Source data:

★ ★ ★ ★ ★ ★ ★

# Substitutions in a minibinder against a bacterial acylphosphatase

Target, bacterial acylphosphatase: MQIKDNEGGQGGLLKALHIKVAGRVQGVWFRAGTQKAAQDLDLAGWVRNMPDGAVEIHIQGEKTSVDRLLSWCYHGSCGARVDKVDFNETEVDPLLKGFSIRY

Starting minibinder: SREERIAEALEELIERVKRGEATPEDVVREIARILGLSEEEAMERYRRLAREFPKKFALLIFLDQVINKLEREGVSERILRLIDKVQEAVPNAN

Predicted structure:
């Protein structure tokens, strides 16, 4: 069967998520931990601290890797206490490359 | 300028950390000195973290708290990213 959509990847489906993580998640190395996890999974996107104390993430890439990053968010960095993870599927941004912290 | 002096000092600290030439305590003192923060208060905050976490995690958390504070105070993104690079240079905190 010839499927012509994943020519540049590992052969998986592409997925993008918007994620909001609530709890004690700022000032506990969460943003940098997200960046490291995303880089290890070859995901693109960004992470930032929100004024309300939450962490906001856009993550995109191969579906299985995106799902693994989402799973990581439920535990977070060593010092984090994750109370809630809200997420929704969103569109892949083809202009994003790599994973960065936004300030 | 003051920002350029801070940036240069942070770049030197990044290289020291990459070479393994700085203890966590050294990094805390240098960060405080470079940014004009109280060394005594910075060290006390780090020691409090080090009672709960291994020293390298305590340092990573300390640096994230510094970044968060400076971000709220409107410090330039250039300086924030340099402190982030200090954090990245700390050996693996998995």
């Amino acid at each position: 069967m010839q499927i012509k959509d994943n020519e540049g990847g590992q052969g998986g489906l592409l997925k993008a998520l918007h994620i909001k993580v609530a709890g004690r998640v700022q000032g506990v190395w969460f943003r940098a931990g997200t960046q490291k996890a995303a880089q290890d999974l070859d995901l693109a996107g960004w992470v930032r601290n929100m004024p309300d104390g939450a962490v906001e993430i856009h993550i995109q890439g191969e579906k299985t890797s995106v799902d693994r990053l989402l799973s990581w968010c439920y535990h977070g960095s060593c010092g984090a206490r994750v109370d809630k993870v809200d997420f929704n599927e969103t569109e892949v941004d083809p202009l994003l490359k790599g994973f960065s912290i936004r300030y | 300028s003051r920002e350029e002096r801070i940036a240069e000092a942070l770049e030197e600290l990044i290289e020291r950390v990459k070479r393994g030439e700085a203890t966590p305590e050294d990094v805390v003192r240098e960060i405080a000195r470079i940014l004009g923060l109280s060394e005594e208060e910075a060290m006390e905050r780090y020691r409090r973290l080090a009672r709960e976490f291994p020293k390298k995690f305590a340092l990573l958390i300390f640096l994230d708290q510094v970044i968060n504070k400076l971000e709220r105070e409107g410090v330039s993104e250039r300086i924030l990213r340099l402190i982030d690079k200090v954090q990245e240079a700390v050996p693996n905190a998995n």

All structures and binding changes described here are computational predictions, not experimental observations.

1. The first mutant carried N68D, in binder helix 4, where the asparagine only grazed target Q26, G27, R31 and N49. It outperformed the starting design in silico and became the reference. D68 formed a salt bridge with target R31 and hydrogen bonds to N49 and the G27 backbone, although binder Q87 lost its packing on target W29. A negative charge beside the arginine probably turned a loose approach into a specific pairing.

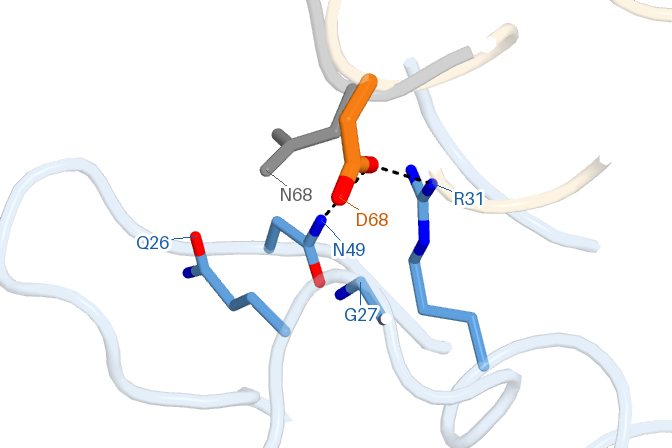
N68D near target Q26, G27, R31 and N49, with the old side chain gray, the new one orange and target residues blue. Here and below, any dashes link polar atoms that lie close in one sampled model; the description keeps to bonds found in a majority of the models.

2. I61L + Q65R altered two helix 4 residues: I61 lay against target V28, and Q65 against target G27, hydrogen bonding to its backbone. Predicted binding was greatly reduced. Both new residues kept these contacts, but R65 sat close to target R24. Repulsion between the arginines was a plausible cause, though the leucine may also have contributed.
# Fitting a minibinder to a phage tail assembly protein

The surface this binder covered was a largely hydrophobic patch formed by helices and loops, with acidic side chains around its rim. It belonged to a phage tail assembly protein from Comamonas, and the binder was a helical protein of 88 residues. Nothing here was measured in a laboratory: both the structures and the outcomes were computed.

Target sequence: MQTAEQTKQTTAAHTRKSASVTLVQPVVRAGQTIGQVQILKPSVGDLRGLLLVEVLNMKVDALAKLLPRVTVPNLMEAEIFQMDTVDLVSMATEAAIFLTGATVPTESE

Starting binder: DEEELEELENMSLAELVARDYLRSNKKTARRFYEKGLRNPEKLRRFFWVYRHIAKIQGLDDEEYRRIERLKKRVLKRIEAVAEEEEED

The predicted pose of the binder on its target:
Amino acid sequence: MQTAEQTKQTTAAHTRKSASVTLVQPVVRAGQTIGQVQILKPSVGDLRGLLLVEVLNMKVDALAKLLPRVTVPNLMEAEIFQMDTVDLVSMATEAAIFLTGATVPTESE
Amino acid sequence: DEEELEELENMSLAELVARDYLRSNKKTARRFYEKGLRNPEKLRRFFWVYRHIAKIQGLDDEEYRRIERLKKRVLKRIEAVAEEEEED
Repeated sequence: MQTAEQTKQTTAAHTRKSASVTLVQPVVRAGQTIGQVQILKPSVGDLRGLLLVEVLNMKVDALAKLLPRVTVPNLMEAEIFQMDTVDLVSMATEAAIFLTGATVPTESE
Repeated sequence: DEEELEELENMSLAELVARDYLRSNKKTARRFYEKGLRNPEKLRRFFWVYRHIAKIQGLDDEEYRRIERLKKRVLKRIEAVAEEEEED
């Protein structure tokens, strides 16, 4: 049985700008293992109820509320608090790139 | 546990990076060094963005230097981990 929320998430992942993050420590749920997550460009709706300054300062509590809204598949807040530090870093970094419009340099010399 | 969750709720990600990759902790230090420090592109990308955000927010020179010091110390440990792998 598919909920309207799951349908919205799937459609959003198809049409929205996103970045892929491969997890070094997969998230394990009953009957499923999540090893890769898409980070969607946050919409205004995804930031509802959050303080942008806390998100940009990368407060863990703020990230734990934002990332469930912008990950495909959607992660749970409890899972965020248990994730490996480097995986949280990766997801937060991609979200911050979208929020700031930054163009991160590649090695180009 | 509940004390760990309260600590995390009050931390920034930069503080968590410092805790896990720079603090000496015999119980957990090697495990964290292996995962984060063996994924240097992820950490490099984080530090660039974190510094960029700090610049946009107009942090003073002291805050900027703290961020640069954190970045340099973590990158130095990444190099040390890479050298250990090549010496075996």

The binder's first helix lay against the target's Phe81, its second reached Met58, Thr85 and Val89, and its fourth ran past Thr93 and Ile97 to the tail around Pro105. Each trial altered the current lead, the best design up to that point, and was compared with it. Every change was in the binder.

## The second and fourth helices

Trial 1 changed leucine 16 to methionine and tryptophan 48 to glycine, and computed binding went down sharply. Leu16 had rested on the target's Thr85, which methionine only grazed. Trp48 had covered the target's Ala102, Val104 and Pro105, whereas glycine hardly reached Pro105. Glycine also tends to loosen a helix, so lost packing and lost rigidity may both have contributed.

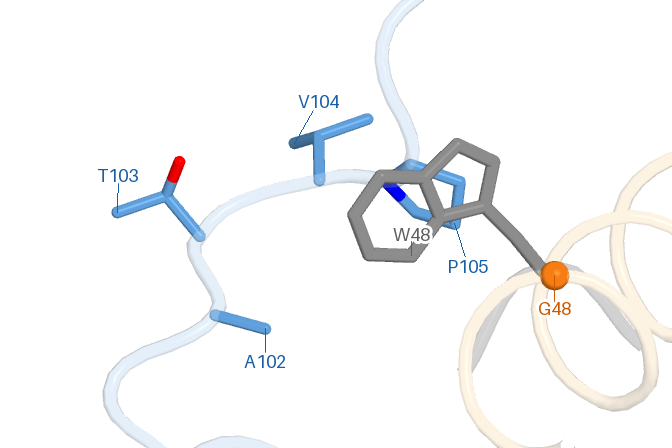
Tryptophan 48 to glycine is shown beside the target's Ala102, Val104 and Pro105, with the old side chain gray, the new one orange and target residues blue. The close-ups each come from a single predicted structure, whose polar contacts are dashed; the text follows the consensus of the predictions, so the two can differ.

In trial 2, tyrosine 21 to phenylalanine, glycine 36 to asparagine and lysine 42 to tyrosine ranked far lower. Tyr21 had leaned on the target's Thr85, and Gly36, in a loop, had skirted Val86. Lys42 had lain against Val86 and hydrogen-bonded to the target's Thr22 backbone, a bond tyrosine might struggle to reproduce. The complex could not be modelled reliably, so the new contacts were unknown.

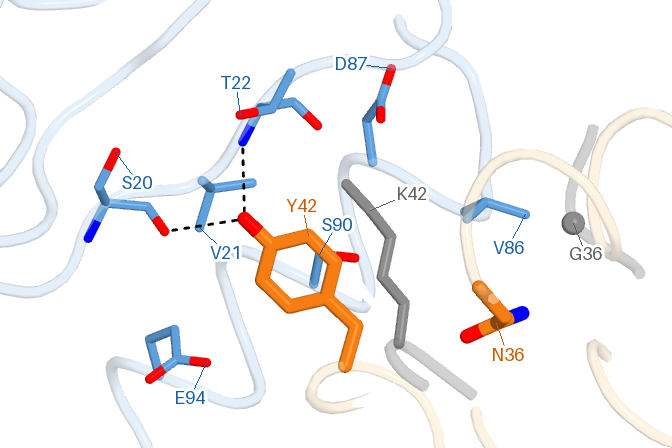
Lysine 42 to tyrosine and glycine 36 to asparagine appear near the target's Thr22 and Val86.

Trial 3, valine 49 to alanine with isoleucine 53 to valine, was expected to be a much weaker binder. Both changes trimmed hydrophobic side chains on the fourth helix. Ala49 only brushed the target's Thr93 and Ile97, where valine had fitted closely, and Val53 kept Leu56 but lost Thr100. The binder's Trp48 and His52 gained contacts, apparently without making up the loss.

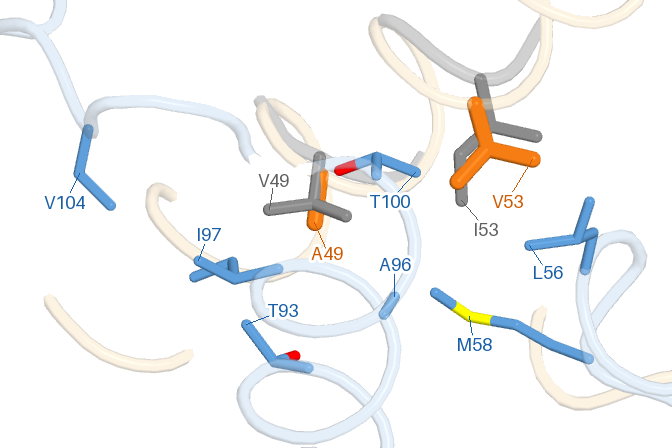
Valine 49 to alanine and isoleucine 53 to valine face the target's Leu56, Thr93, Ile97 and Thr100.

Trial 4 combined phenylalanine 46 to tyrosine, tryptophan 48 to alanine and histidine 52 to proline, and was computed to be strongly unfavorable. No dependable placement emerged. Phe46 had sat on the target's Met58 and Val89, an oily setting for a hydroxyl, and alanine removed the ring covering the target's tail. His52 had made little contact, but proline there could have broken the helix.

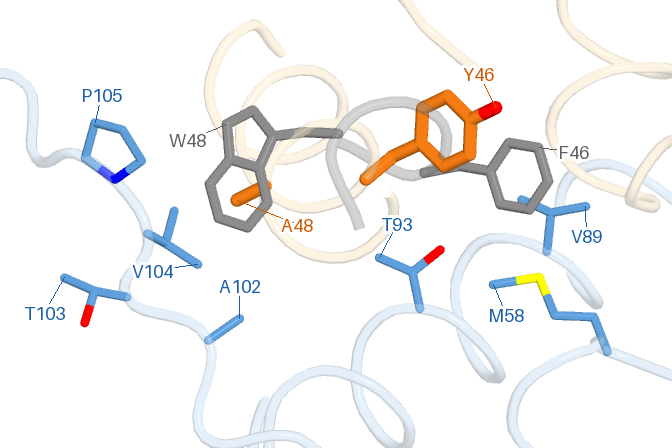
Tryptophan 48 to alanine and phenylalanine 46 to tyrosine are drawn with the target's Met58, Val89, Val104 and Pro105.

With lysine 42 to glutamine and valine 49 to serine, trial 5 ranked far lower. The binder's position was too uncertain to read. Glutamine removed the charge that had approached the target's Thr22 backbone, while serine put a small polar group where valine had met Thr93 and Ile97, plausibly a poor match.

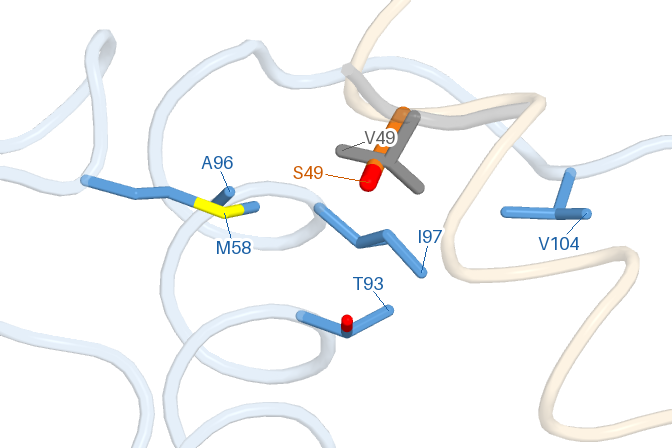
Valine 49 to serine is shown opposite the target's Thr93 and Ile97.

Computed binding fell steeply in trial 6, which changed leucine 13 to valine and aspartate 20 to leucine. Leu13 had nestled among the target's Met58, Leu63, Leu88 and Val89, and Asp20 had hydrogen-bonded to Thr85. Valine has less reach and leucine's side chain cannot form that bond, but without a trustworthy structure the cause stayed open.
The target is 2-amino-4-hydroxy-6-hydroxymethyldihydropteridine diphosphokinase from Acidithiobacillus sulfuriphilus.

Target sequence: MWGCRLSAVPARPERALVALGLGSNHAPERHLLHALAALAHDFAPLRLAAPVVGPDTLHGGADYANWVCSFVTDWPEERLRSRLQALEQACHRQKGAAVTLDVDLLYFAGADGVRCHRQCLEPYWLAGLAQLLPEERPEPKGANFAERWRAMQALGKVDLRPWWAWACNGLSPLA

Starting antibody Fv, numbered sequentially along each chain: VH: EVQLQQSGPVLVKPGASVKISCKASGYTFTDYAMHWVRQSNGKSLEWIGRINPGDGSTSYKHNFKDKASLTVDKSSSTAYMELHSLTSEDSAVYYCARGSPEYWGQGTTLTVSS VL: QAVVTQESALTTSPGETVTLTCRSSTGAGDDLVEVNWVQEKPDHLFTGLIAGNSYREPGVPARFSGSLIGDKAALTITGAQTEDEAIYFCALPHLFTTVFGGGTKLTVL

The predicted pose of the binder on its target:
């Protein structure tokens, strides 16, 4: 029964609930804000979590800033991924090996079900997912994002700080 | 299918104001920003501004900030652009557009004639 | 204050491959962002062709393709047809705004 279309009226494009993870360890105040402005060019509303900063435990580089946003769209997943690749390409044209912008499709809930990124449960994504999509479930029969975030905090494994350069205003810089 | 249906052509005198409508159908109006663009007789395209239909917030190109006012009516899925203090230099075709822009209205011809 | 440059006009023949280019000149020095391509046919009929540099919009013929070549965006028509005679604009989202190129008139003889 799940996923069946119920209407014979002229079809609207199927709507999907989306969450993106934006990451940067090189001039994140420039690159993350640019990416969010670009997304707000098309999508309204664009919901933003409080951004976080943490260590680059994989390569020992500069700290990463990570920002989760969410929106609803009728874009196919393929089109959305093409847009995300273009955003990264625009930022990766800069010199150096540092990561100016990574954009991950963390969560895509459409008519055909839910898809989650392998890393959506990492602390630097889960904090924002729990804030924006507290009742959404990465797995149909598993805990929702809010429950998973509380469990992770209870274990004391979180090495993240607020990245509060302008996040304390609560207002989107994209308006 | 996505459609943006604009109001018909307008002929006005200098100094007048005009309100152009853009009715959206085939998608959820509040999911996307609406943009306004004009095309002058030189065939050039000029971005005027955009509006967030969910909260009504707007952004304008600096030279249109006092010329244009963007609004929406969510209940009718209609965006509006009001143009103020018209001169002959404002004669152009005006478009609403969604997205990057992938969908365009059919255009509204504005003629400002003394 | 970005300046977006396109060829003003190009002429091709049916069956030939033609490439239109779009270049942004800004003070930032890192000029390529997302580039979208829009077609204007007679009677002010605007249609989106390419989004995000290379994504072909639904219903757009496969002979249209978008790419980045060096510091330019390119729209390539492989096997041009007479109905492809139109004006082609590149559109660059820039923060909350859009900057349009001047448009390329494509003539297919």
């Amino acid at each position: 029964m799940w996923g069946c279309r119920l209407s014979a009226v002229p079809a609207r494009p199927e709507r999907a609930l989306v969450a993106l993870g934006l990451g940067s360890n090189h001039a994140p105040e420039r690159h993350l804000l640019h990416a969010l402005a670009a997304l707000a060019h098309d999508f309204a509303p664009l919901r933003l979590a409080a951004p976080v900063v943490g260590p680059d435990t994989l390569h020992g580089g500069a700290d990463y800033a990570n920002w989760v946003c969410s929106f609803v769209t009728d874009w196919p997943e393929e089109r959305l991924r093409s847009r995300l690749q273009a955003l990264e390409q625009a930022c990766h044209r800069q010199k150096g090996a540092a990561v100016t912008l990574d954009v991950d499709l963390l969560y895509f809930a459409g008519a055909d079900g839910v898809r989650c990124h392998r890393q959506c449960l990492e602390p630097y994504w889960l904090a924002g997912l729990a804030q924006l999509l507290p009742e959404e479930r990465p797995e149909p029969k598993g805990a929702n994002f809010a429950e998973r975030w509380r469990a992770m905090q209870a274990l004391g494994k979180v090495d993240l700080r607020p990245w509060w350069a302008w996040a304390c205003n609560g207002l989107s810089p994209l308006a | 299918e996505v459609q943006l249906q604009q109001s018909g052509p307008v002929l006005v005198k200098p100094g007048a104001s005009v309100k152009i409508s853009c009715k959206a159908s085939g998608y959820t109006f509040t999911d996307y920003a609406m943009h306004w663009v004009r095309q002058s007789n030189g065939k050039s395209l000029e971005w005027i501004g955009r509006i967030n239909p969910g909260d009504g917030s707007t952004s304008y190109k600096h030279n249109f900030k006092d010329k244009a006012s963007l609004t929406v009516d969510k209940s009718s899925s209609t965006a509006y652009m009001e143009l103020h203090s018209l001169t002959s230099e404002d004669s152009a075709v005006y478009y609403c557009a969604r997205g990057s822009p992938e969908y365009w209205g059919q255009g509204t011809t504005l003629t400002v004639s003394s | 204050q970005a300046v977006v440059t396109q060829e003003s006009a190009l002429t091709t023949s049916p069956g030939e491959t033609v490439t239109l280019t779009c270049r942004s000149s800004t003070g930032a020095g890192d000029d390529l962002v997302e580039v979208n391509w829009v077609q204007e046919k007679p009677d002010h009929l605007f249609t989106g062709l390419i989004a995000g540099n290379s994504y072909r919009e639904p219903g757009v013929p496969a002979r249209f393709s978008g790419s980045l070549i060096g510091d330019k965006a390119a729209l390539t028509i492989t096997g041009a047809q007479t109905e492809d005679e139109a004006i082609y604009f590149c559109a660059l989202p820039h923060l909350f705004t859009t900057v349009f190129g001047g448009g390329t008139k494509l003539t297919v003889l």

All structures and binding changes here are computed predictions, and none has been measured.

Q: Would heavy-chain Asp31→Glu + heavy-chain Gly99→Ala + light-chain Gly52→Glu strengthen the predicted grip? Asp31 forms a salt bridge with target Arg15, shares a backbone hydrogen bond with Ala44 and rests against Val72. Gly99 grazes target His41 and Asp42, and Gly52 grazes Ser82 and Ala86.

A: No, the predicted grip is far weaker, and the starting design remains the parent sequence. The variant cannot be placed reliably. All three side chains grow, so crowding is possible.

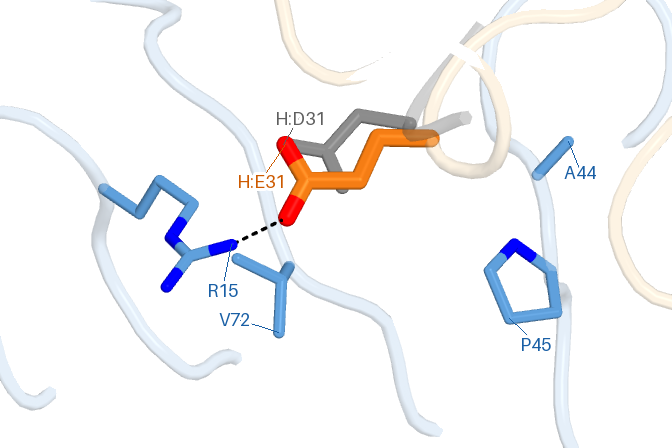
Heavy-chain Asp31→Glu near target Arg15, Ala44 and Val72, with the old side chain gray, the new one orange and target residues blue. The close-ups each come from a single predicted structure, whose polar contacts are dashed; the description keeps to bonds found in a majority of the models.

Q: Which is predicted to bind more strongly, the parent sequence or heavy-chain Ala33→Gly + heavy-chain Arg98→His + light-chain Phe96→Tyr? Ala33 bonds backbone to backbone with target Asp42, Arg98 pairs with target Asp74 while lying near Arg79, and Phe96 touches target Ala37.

★ ★ ★ ★ ★ ★ ★

■ Exercise description ■
Only a number is wanted here: how many lines of the records above include the string "Repeated"?

■ Finished exercise ■
2